■ **Activity**
Return the lines of the listing below exactly as they appear, beginning at the one with "Scientist: What about" and stopping after the one with "Colleague: Computed binding goes"; do not include pictures.

------------

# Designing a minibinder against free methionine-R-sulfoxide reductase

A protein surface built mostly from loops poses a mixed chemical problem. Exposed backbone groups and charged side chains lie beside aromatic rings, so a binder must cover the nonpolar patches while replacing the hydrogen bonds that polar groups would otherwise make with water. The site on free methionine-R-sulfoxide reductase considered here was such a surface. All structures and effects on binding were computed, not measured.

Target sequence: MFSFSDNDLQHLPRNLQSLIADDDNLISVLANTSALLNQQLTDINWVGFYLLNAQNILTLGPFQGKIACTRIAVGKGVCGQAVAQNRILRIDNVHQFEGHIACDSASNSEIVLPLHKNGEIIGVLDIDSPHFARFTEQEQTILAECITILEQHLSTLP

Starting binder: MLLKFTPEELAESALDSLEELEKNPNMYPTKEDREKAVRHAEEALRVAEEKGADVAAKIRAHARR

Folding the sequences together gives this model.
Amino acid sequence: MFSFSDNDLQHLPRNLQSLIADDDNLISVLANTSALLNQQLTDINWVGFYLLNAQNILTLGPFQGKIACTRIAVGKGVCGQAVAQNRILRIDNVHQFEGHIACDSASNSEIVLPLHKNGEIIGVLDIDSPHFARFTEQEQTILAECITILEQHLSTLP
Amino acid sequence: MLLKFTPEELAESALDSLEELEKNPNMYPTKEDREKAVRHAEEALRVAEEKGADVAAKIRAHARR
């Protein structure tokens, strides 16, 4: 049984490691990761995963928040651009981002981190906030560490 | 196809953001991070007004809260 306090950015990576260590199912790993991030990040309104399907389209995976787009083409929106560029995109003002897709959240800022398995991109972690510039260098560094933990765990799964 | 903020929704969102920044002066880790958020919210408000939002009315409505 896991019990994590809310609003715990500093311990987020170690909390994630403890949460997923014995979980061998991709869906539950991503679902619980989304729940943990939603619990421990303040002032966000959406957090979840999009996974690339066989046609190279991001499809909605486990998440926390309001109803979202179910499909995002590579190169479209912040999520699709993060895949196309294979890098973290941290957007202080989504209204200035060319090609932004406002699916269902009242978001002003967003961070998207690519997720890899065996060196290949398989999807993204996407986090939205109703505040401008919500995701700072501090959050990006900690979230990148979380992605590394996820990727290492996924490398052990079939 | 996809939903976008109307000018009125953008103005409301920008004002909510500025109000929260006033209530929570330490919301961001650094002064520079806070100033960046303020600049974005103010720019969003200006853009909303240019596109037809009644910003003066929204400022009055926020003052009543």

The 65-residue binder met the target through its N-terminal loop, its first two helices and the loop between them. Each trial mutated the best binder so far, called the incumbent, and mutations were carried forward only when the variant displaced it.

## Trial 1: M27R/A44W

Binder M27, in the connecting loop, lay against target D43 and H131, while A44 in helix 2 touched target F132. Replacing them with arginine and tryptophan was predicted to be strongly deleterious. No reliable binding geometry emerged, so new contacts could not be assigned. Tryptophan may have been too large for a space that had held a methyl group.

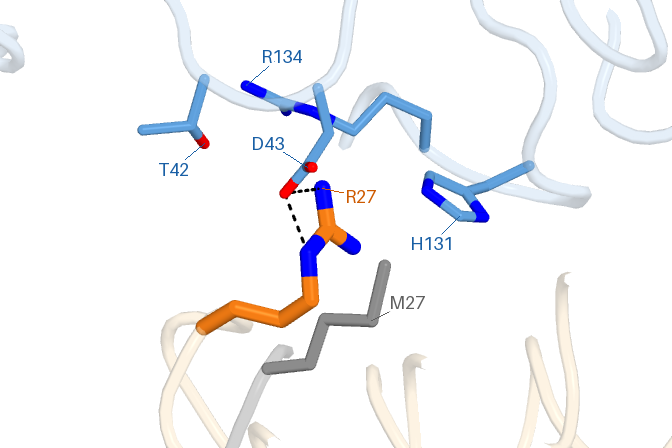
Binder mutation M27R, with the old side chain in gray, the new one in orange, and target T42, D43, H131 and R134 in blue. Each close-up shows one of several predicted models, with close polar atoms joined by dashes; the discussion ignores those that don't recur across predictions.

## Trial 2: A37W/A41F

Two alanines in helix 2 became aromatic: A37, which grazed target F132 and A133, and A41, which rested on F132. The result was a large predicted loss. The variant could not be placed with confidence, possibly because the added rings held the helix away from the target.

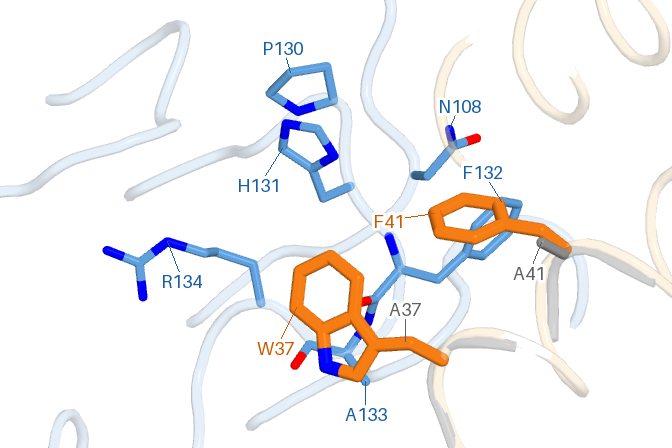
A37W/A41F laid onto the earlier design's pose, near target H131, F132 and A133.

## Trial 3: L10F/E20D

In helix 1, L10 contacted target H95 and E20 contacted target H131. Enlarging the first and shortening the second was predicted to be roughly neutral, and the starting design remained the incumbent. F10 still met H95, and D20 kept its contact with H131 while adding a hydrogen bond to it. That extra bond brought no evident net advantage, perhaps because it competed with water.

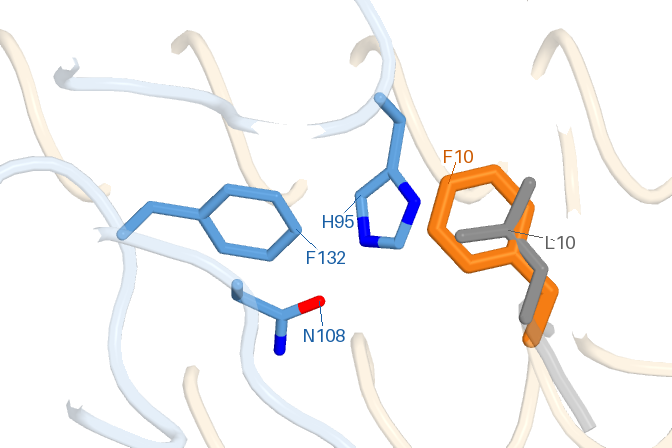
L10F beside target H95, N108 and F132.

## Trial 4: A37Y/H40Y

------------

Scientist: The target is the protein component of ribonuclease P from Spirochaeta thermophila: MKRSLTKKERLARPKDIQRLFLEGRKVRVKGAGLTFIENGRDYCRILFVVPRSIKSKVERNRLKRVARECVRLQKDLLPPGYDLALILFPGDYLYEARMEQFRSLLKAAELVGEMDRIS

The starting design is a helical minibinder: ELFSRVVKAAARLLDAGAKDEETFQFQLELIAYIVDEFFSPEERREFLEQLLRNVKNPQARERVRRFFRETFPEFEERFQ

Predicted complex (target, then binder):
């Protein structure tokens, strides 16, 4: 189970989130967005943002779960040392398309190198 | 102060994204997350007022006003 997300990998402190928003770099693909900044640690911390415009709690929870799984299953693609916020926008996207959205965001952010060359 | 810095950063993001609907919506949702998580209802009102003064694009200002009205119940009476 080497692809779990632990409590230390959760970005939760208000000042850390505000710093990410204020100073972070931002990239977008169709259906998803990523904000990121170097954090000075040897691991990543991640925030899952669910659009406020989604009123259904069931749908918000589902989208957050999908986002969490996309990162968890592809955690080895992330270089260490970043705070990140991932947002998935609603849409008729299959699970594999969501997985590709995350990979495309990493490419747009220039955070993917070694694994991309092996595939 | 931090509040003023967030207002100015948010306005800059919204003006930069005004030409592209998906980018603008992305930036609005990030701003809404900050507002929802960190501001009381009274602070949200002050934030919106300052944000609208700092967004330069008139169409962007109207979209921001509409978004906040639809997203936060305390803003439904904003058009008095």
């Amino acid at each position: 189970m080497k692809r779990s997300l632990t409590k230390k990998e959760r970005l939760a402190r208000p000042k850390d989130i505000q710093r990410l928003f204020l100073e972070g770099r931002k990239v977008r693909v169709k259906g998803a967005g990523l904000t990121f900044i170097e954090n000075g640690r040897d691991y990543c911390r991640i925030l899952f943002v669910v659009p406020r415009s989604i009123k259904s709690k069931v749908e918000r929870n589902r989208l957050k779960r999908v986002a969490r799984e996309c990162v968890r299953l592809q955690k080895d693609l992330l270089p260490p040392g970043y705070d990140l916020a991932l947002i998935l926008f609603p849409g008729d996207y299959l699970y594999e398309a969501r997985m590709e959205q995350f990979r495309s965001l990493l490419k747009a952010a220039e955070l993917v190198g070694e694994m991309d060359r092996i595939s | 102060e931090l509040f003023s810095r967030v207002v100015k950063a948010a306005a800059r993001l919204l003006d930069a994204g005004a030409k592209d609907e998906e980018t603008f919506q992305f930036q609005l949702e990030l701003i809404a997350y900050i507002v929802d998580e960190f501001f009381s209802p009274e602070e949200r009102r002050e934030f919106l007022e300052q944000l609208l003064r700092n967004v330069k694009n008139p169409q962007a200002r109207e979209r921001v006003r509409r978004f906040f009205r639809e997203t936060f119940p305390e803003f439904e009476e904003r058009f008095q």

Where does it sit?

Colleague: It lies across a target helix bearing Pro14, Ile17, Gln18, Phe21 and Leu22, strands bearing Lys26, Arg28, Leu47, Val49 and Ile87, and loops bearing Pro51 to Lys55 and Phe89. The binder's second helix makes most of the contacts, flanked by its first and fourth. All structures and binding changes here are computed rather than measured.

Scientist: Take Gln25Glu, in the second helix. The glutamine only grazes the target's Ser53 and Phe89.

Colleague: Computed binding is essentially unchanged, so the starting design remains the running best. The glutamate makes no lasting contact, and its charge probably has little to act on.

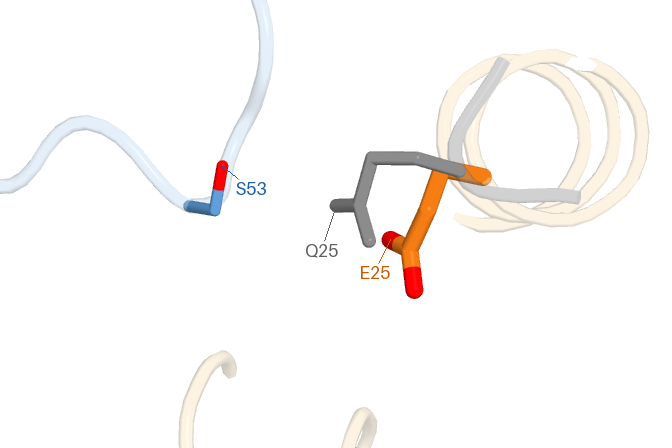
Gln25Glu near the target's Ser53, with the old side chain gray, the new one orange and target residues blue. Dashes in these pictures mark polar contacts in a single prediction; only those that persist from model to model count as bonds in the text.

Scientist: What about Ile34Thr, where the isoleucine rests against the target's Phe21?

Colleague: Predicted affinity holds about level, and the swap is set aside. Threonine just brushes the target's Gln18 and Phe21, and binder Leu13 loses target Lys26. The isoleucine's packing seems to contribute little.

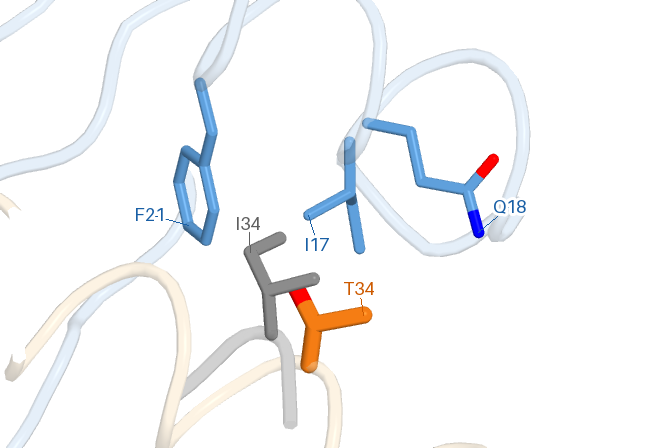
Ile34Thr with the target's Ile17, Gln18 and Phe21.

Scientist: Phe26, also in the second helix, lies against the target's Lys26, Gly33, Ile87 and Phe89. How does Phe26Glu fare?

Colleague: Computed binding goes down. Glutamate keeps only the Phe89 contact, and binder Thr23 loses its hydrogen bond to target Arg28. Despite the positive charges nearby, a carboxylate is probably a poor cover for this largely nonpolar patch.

------------

■ **Task output**
Scientist: What about Ile34Thr, where the isoleucine rests against the target's Phe21?

Colleague: Predicted affinity holds about level, and the swap is set aside. Threonine just brushes the target's Gln18 and Phe21, and binder Leu13 loses target Lys26. The isoleucine's packing seems to contribute little.

Ile34Thr with the target's Ile17, Gln18 and Phe21.

Scientist: Phe26, also in the second helix, lies against the target's Lys26, Gly33, Ile87 and Phe89. How does Phe26Glu fare?

Colleague: Computed binding goes down. Glutamate keeps only the Phe89 contact, and binder Thr23 loses its hydrogen bond to target Arg28. Despite the positive charges nearby, a carboxylate is probably a poor cover for this largely nonpolar patch.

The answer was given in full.